__INSTRUCTIONS TO FOLLOW__. Write out, from the entries below, exactly the lines that run between the lines holding "## 1. Tyr53Arg" and "Binder Tyr53, in", inclusive, and stop there.
───── MATERIAL FOR THIS TASK
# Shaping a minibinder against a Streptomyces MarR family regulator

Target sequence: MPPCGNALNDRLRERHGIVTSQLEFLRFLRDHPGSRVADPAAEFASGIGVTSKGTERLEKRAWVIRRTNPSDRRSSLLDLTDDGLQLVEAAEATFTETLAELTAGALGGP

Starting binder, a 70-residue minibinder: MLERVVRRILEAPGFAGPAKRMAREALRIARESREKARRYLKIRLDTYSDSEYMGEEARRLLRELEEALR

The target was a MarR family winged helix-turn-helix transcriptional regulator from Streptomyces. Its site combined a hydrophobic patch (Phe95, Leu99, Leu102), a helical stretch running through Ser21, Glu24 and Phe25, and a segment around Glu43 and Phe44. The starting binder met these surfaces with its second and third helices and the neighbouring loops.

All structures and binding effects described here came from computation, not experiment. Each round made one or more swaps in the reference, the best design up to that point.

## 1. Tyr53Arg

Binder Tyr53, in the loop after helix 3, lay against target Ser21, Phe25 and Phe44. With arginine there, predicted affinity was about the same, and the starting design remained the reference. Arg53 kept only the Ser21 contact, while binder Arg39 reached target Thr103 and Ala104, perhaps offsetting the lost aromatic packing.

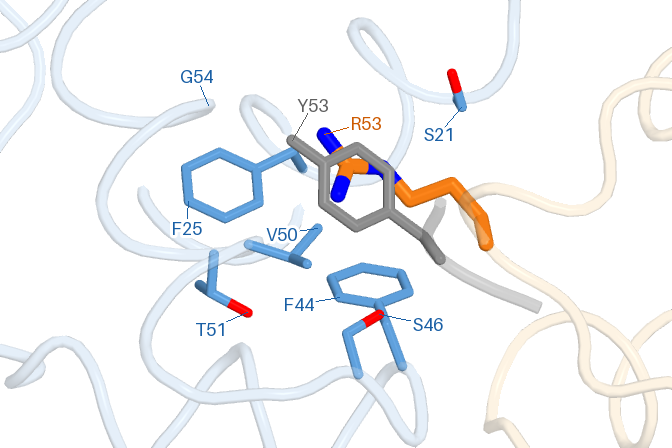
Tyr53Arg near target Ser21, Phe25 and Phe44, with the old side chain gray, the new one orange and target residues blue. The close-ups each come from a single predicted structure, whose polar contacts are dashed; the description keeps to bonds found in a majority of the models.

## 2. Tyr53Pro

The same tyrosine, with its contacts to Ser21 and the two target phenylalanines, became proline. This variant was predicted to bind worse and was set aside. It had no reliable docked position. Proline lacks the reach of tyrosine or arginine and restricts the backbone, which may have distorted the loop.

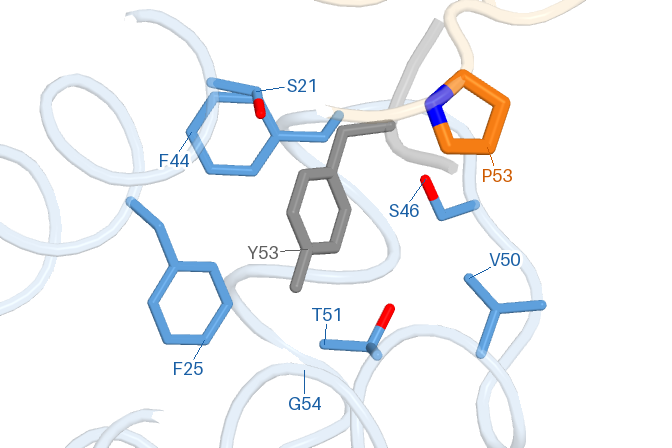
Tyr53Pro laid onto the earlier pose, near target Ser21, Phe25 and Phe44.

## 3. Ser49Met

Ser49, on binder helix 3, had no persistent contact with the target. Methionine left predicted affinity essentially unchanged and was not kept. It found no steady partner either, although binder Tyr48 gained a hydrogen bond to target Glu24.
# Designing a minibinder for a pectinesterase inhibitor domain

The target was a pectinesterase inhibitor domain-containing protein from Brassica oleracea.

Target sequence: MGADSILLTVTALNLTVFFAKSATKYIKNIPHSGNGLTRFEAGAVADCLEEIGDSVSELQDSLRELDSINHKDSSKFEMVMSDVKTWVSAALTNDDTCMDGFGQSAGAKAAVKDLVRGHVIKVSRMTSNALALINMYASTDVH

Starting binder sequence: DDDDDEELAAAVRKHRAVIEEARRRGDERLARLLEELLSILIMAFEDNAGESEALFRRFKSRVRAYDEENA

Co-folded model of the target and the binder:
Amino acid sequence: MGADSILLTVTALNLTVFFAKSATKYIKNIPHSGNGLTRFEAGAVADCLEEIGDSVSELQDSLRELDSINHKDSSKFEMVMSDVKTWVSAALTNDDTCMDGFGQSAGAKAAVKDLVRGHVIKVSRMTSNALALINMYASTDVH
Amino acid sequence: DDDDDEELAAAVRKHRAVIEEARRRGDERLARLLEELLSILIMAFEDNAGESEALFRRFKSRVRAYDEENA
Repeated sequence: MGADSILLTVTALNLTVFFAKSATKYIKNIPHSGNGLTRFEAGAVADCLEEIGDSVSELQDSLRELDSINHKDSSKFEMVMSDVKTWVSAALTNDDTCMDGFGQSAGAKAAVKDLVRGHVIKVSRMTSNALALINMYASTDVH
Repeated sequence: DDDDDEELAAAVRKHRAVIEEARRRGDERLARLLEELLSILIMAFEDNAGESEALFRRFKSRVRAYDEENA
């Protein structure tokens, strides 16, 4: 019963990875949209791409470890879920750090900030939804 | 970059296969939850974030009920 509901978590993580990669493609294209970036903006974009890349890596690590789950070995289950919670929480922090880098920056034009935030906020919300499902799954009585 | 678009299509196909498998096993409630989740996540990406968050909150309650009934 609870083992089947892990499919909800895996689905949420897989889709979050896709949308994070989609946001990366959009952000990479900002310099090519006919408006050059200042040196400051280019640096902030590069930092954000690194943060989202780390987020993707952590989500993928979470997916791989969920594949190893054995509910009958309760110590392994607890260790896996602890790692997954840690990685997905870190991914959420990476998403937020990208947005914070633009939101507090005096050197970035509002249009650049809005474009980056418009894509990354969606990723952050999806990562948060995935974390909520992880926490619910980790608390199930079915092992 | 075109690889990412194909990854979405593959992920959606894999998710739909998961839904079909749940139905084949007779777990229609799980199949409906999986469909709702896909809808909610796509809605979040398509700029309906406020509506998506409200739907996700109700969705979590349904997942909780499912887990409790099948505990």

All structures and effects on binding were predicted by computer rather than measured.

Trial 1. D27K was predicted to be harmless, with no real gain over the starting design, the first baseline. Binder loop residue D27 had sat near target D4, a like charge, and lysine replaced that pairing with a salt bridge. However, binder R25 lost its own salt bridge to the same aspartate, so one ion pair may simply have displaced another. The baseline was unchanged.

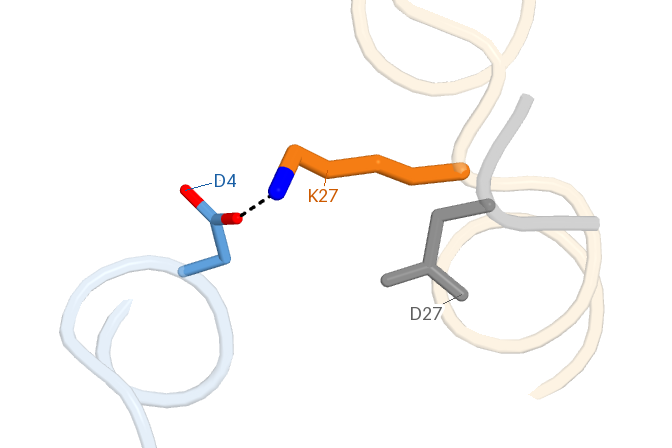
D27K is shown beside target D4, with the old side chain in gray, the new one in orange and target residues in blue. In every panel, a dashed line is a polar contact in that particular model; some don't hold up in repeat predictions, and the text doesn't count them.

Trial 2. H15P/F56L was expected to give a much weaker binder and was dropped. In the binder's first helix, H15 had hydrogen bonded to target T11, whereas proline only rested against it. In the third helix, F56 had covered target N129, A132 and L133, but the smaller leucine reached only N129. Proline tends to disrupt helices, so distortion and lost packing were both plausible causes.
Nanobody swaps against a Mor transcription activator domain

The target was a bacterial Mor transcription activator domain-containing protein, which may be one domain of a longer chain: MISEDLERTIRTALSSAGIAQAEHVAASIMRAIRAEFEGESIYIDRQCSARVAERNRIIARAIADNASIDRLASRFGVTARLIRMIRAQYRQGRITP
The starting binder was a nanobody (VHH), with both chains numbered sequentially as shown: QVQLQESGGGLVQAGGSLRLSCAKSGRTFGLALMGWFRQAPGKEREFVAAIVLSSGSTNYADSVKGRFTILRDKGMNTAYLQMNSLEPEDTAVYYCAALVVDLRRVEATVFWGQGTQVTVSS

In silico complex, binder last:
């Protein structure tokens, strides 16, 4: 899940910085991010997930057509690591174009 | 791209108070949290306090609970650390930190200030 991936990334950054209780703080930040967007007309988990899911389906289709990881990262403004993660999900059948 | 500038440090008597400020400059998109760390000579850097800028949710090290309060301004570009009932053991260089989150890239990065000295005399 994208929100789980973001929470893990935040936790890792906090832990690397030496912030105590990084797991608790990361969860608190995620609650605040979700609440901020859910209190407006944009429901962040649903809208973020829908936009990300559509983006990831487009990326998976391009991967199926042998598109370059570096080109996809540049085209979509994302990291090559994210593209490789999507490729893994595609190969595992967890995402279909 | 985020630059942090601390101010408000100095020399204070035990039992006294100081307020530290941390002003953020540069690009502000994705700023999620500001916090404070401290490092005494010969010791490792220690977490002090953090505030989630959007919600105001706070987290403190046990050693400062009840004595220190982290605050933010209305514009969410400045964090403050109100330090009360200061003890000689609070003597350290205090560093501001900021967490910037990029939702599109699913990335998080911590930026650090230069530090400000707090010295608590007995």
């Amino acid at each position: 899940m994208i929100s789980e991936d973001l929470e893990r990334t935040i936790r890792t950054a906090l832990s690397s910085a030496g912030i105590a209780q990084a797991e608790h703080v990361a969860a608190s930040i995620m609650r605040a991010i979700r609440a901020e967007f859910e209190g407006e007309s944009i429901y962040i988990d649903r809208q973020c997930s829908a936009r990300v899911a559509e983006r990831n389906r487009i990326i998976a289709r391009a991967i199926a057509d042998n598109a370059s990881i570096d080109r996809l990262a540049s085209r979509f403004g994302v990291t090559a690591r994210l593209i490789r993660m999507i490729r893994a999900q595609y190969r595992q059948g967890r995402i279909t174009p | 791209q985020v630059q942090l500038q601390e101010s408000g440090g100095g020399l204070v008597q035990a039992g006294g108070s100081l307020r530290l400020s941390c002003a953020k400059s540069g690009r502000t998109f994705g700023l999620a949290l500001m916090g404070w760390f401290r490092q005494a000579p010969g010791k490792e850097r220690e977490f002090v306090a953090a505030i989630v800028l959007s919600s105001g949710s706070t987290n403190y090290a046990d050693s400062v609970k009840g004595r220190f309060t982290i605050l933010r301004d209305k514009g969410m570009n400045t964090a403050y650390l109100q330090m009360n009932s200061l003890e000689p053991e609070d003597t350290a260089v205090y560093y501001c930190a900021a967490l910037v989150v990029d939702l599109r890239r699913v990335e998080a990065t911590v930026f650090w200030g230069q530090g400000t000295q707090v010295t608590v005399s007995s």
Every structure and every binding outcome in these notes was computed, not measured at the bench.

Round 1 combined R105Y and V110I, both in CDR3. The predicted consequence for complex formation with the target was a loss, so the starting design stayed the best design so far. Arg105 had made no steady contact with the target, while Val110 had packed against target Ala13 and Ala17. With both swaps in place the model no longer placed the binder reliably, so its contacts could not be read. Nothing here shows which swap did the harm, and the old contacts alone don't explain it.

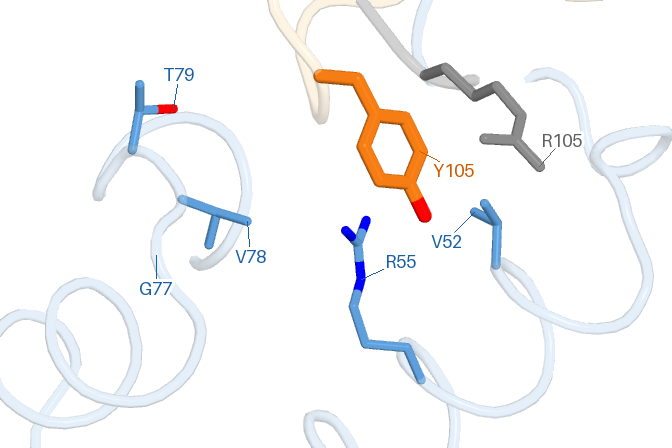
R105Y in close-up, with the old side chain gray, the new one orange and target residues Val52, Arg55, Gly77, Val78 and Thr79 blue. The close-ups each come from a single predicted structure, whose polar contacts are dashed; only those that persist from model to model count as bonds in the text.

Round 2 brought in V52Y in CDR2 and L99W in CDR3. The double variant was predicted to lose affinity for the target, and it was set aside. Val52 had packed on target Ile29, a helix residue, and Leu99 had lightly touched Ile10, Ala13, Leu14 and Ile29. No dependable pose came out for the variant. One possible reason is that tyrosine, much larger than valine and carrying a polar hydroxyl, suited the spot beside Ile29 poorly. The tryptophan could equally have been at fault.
──────────
__RESULT OF THE TASK__.
## 1. Tyr53Arg

Binder Tyr53, in the loop after helix 3, lay against target Ser21, Phe25 and Phe44. With arginine there, predicted affinity was about the same, and the starting design remained the reference. Arg53 kept only the Ser21 contact, while binder Arg39 reached target Thr103 and Ala104, perhaps offsetting the lost aromatic packing.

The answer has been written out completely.